Kudos to The Japan Times for running Michelle Boorstein's Washington Post piece, "Savvy pope wooing the Catholic middle" (Sept. 21), a reasonably accurate treatment of Pope Francis' interview printed recently in the Jesuit magazine America.

Boorstein's well-done commentary stands in contrast to other media reports, which badly misrepresented what the Holy Father actually said about issues such as abortion and homosexuality.

One should go to America's website and read what Pope Francis actually said — rather than rely on media reports, many of which were shocking in their inaccuracy.

Boorstein's piece isn't without error. Pope Francis did not say that "the Catholic Church talks too much about abortion" and other controversial moral issues. He simply said that "when we speak about these issues, we have to talk about them in a context."

That "context," he told America, is Jesus Christ and His message of salvation. Once a person accepts Christ and the church that Christ established, Pope Francis said, "the moral consequences" — in other words, the church's solemn and unchangeable moral teachings — "then flow."

Boorstein seems surprised that on the day after publication of the America interview, Pope Francis made his most forceful anti-abortion comments to date to a gathering of Italian doctors.
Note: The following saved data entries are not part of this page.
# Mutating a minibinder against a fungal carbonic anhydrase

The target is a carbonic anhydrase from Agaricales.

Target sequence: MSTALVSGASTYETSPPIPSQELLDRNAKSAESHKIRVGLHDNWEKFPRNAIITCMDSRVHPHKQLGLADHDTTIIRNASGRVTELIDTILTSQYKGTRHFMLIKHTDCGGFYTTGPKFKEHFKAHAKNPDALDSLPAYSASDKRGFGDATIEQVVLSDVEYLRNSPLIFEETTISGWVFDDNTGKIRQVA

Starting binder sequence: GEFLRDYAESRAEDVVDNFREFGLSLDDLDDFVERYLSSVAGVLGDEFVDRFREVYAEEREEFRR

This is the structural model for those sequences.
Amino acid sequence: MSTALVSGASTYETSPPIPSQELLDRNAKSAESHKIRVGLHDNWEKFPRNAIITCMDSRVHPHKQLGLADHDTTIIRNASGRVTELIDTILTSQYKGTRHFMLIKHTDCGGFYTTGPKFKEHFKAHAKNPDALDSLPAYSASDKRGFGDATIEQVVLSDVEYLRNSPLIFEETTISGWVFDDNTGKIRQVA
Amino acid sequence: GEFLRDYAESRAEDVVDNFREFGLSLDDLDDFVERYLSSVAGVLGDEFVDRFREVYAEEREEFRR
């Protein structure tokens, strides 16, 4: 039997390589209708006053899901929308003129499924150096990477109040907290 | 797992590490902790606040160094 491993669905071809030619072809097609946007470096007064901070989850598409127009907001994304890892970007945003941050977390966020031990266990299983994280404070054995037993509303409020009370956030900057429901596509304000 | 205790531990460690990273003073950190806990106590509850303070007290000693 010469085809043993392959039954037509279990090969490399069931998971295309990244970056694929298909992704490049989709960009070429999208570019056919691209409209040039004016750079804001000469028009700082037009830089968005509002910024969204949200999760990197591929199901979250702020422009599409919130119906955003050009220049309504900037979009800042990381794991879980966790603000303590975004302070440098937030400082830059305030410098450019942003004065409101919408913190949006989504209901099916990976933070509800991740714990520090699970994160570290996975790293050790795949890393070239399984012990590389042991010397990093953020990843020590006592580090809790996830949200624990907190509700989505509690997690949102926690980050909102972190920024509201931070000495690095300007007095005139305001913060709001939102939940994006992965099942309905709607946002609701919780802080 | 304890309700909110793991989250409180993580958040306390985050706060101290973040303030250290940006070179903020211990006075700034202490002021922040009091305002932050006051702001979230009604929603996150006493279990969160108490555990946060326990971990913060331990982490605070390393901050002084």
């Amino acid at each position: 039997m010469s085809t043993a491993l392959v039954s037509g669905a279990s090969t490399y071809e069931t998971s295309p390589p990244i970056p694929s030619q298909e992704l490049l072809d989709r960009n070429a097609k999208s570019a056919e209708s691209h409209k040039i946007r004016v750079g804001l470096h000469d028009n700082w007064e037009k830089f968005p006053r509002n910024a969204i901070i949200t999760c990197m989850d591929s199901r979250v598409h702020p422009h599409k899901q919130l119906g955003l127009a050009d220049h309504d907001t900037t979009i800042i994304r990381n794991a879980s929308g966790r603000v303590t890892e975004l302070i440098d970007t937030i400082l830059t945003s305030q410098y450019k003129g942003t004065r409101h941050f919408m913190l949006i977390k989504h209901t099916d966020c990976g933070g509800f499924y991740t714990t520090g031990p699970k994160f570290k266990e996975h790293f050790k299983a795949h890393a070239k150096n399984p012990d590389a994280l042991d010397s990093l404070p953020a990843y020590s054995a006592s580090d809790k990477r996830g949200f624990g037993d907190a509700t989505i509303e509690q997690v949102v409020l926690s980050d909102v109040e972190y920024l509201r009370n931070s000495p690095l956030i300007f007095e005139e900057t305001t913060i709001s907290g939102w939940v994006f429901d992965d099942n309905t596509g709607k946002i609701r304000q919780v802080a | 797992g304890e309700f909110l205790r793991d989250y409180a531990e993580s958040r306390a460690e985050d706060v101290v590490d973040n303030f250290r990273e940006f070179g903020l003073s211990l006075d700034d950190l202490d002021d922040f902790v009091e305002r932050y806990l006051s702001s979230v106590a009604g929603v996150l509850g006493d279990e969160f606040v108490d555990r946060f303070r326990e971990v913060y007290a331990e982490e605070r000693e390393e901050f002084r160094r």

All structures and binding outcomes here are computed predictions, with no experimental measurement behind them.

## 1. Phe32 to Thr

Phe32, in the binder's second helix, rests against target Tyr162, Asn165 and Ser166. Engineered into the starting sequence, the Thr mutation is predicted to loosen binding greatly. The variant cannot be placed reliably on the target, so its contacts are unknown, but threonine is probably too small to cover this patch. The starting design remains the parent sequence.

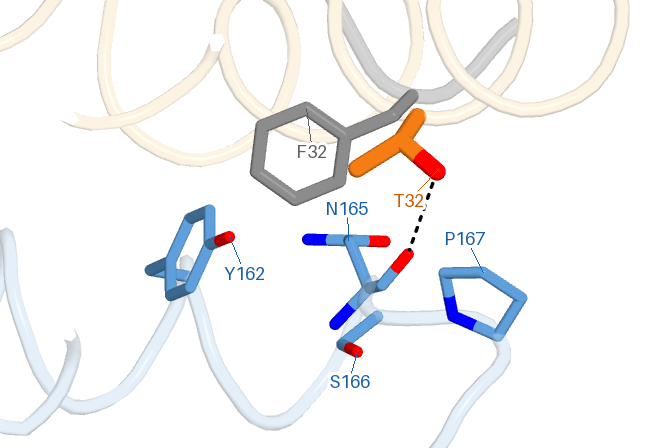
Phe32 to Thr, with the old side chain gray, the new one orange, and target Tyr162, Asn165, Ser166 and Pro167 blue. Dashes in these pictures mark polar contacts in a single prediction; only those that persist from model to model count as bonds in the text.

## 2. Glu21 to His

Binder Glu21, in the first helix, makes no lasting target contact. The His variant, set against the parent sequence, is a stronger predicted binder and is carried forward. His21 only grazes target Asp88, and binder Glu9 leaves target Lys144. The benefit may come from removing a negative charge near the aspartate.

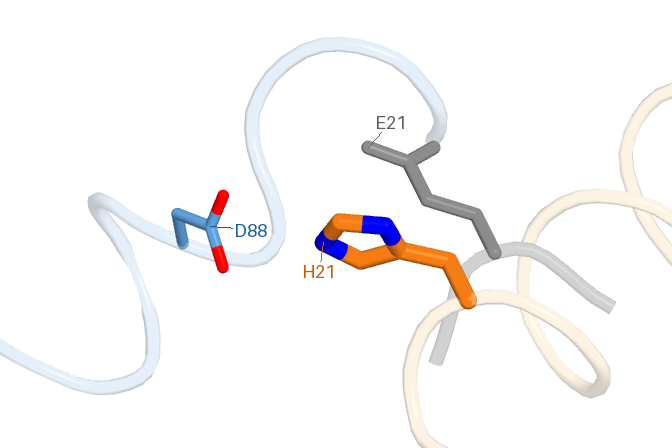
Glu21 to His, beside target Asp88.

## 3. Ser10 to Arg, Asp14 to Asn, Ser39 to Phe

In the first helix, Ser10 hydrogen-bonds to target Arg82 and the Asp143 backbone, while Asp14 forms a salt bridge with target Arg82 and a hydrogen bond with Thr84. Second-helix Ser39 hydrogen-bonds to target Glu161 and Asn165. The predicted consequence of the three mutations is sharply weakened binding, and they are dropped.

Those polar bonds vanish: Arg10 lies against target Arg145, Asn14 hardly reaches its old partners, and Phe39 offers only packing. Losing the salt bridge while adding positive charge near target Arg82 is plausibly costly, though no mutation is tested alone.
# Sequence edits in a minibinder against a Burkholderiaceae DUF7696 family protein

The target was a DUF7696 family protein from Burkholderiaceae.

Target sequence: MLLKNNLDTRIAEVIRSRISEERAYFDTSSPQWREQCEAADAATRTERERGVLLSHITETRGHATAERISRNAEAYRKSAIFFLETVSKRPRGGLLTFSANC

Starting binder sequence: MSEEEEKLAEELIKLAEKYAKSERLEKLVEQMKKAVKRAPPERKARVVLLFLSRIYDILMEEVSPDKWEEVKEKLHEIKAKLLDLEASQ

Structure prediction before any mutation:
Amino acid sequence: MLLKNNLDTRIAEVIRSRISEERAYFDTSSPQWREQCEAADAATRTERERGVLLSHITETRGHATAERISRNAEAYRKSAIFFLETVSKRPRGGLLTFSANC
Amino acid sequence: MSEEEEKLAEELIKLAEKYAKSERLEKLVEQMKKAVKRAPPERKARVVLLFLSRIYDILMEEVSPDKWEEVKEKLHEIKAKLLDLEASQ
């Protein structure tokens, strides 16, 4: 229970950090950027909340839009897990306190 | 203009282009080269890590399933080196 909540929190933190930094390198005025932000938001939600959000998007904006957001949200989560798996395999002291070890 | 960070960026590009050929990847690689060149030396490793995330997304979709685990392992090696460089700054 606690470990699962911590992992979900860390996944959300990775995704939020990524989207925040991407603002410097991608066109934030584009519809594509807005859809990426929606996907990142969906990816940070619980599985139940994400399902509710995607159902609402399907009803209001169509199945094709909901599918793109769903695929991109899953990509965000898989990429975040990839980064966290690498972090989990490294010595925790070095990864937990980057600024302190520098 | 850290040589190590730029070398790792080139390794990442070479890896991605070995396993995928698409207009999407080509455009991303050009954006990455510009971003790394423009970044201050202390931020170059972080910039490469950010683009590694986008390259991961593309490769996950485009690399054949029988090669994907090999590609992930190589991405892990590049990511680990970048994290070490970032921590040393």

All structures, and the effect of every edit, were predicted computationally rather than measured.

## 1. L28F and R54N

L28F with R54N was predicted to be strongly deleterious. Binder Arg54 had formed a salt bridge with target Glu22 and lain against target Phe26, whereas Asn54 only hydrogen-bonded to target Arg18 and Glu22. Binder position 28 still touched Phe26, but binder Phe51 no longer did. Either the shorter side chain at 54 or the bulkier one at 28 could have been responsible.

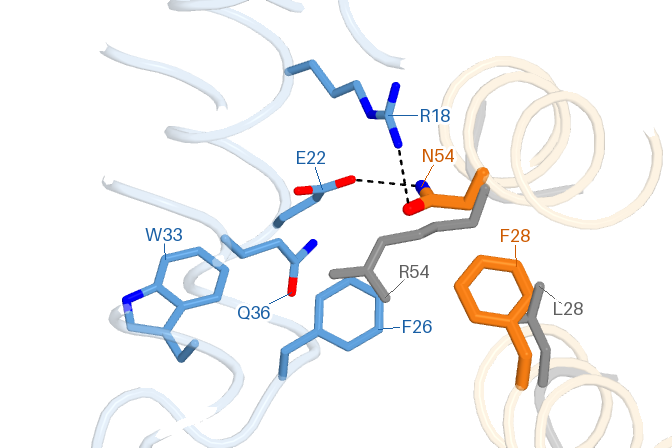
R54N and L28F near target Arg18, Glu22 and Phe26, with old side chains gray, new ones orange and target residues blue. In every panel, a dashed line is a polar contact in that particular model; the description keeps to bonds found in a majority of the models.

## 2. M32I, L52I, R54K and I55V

That the supreme head of the Catholic Church condemned an act that the church considers intrinsically evil should surprise no one. It only means that the pope really is Catholic, although one might not know it from media coverage of his America interview.

It seems that Pope Francis' only "strategy"- to borrow a word from Boorstein's piece — is to bring Christ to others. He did not say the church's moral teachings should be de-emphasized or abandoned, as many media reports portrayed; he simply reminds us to center them on the mercy and love of Christ.

ken foye

muroran, hokkaido

The opinions expressed in this letter to the editor are the writer's own and do not necessarily reflect the policies of The Japan Times.